The Nest Thermostat Review: 1 Year In

Is it the Nest the single greatest invention in human history? Probably not. Is $250 a lot of money for a thermostat? Of course.

That being said, after a year of using the Nest, I’ve become an evangelist.

I’m going to break down my real costs, and while there are all kinds of variables to consider when making comparisons between what I have seen and what you might see, this should at least give you a decent idea of what your savings could look like.

For us, the plan was simple. Our energy bill from June 2011 – May 2012 was $2,010.That’s a whole lot of money, and we were looking for ways to cut cost. Thermostats control about 50% of any energy bill so that seemed like a good place to start. Less than an hour after picking up a Nest, our old thermostat was off the wall and the Nest was up and running. Installation is crazy easy.
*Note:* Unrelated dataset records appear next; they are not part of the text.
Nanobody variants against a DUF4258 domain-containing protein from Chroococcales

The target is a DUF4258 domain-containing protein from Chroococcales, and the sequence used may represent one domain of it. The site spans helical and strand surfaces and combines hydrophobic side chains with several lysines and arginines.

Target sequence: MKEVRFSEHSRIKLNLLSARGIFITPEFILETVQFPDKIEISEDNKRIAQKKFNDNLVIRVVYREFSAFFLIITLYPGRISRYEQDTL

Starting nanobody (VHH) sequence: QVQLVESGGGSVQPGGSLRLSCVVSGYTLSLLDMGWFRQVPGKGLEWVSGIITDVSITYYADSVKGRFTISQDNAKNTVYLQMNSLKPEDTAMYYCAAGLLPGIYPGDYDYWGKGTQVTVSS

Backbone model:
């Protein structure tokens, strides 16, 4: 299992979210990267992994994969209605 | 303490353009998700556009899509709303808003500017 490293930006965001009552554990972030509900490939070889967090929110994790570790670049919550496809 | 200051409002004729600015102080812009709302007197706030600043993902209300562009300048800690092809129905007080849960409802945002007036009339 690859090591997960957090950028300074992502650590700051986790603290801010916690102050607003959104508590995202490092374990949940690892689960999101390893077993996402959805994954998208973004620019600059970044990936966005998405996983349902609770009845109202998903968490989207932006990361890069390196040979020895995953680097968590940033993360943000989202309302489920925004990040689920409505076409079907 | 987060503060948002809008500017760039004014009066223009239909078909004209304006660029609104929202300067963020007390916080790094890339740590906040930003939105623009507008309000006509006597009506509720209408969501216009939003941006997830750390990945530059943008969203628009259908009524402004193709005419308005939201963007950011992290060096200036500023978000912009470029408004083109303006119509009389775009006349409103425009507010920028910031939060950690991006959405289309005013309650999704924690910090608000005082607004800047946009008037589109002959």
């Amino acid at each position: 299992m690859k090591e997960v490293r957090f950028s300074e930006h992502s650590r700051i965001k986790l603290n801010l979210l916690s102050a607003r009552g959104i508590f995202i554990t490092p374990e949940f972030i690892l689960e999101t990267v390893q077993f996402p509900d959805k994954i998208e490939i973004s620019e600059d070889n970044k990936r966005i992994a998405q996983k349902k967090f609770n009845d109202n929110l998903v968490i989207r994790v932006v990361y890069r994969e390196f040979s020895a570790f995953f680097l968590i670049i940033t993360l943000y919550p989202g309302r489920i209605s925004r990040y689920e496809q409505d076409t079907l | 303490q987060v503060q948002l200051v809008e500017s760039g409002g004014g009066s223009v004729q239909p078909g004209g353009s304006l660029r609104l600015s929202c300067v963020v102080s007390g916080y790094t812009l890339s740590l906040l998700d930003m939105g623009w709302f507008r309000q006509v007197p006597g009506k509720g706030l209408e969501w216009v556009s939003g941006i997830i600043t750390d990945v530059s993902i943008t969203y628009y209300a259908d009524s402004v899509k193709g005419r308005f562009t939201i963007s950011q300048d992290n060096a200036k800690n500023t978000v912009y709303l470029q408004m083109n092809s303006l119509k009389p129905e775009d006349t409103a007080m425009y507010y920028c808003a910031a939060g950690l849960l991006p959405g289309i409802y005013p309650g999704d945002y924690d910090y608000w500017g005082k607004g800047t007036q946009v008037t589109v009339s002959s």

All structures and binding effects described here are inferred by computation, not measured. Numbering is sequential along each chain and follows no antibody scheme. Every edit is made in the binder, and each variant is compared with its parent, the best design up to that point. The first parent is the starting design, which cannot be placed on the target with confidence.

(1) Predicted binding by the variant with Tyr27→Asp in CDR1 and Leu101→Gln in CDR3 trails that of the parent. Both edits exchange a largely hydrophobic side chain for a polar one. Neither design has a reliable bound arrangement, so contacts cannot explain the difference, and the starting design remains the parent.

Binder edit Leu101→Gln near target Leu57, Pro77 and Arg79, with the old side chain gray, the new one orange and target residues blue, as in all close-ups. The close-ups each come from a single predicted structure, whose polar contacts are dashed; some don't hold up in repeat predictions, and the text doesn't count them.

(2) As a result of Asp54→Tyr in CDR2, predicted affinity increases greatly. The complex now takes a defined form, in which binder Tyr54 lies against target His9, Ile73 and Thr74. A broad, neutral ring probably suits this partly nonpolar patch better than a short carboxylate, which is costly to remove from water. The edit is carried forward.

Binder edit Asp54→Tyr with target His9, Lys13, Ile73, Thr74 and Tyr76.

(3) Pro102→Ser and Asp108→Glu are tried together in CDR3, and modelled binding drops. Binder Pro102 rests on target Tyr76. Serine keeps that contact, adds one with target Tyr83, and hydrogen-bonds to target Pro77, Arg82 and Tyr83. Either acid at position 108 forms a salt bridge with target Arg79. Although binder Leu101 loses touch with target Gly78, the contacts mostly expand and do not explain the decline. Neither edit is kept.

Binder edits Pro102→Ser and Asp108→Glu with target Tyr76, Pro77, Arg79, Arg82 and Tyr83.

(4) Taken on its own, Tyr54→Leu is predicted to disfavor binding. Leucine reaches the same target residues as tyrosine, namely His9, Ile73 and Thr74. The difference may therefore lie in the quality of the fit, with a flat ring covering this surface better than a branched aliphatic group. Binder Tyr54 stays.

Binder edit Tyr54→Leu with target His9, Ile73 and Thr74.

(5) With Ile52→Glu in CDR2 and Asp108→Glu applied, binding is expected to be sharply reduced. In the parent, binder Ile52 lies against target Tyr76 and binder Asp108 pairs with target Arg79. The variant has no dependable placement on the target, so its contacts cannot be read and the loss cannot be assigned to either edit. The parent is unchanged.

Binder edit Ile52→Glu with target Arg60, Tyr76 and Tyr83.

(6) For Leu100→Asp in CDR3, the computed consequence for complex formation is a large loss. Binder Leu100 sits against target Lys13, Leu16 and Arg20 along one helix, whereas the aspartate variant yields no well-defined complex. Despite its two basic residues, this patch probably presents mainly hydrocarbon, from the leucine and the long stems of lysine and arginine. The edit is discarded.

So here we are, a year in, with at least anecdotally good results. Our energy bill for the first 12 months of Nest usage was $1,352. That represents an energy cost savings of $658 (32%).
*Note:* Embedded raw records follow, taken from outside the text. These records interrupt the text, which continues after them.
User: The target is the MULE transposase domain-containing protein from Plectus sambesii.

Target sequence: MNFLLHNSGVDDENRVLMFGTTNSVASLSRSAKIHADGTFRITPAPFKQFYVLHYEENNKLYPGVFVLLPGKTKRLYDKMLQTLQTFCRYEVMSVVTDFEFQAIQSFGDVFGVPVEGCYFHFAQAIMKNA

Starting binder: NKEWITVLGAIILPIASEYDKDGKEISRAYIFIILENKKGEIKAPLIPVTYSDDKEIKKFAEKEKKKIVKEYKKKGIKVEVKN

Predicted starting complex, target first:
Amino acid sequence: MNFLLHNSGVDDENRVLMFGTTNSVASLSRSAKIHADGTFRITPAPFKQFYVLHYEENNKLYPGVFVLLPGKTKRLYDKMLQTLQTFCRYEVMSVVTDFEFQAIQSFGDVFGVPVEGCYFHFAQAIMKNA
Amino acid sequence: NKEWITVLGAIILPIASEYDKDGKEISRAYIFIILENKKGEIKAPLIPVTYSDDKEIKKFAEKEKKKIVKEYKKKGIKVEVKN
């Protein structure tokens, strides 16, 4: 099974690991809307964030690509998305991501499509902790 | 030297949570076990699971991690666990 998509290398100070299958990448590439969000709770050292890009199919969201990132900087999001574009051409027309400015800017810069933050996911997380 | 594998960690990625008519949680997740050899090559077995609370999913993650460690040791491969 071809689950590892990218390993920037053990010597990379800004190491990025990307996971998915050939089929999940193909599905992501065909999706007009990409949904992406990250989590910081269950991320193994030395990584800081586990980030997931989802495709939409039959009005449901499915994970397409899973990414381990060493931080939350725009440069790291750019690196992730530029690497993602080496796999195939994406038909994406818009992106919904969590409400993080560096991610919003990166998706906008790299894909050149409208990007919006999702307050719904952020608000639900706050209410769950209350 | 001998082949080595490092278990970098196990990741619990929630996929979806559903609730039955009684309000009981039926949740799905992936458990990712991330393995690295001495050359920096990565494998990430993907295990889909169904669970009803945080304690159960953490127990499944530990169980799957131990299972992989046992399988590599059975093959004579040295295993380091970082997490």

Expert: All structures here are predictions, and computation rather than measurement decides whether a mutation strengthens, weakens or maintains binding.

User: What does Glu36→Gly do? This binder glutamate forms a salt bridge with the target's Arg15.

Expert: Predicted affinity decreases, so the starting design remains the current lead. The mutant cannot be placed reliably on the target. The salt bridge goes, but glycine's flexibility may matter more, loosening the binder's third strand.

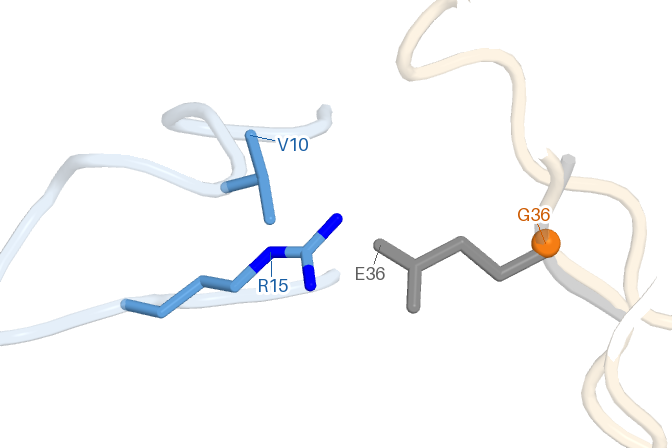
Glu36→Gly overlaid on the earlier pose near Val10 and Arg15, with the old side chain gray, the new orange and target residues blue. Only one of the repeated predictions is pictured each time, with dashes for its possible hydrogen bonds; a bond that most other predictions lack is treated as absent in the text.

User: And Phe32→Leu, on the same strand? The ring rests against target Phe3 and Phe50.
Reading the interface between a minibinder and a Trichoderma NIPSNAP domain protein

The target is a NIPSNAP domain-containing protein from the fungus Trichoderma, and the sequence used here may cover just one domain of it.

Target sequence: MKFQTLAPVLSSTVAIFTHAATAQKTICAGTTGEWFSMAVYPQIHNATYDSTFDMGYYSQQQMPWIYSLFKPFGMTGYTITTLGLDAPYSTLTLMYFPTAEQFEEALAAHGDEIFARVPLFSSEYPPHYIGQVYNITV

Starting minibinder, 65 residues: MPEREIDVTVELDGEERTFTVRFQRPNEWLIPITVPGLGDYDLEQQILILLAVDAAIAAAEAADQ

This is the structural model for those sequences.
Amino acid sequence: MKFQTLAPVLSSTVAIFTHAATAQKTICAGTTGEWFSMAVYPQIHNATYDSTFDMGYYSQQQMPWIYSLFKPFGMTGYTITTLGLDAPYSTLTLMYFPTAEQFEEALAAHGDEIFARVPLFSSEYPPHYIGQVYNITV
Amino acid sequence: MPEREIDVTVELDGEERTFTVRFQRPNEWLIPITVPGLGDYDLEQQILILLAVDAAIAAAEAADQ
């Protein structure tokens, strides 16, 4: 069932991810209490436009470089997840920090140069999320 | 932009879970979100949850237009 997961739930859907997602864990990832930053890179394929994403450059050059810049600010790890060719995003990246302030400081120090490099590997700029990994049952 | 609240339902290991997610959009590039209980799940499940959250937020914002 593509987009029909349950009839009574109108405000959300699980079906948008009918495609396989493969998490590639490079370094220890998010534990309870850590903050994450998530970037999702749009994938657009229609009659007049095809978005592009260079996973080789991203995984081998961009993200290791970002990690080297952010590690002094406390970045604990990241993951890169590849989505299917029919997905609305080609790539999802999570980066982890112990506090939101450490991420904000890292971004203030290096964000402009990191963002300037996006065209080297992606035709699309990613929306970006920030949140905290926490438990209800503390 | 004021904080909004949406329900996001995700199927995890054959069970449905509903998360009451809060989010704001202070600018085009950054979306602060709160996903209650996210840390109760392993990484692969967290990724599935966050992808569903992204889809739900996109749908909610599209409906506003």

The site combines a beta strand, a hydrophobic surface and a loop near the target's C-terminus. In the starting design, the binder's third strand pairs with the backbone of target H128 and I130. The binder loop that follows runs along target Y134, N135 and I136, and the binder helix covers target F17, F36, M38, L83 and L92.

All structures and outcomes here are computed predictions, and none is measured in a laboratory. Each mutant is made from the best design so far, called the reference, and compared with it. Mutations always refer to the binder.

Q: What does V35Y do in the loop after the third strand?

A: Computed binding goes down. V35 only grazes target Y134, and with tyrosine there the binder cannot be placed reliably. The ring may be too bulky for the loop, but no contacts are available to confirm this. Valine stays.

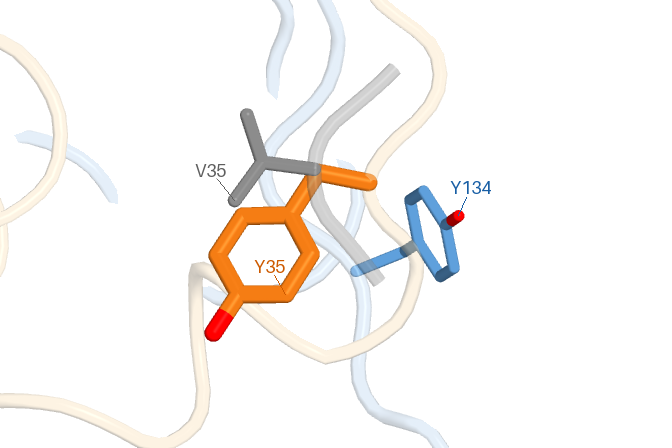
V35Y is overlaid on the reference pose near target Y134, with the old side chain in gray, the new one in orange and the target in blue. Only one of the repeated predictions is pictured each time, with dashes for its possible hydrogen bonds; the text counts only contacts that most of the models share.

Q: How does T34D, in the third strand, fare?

I really think the Nest does 3 things better than even very good programmable thermostats.

  • It’s very easy to program. If you can use a smart phone, you can program a Nest – without a manual.
  • Auto-Away – I don’t know how it’s so good at knowing when you’re gone, but it’s impressive.
  • Airwave – Coolest thing, it cuts off your A/C but keeps the fan running across the condensor to get every ounce of cold into your house.

All in all, the Nest saved us a lot of money, and I’d highly recommend it.

By the way, here’s a pretty chart showing our energy saving month to month:

I have the Gen 1 version so I have no idea if Gen 2 would have the same results. It should, but I don’t know.

2 Responses to The Nest Thermostat Review: 1 Year In
  1. Kim

    I’m intrigued, but what’s a “traditional” thermostat? Does that mean one that can’t be programmed at all? In that case you’ll surely save energy, but you could also save energy with a $60 programmable one.

    I’d be very interested if anyone can quantify savings between the $60 and the $250 approaches to the same problem…not that elegant design isn’t worth something on its own.

  2. Greg Starling

    That’s a fair question. I actually had a programmable thermostat, but truth be told, I wouldn’t program it because it was pretty difficult to do. The only advantages a Nest would have over a programmable thermostat (other than intuitive interface) would be the auto-away, which is impressive, and airwave, it’s ability to continue to cool your house by pushing air over the cold condenser after the condenser has kicked off. I have no way to quantify that savings, but it would be something I’m sure. To me, having something I’d actually program and could even modify from my phone was huge.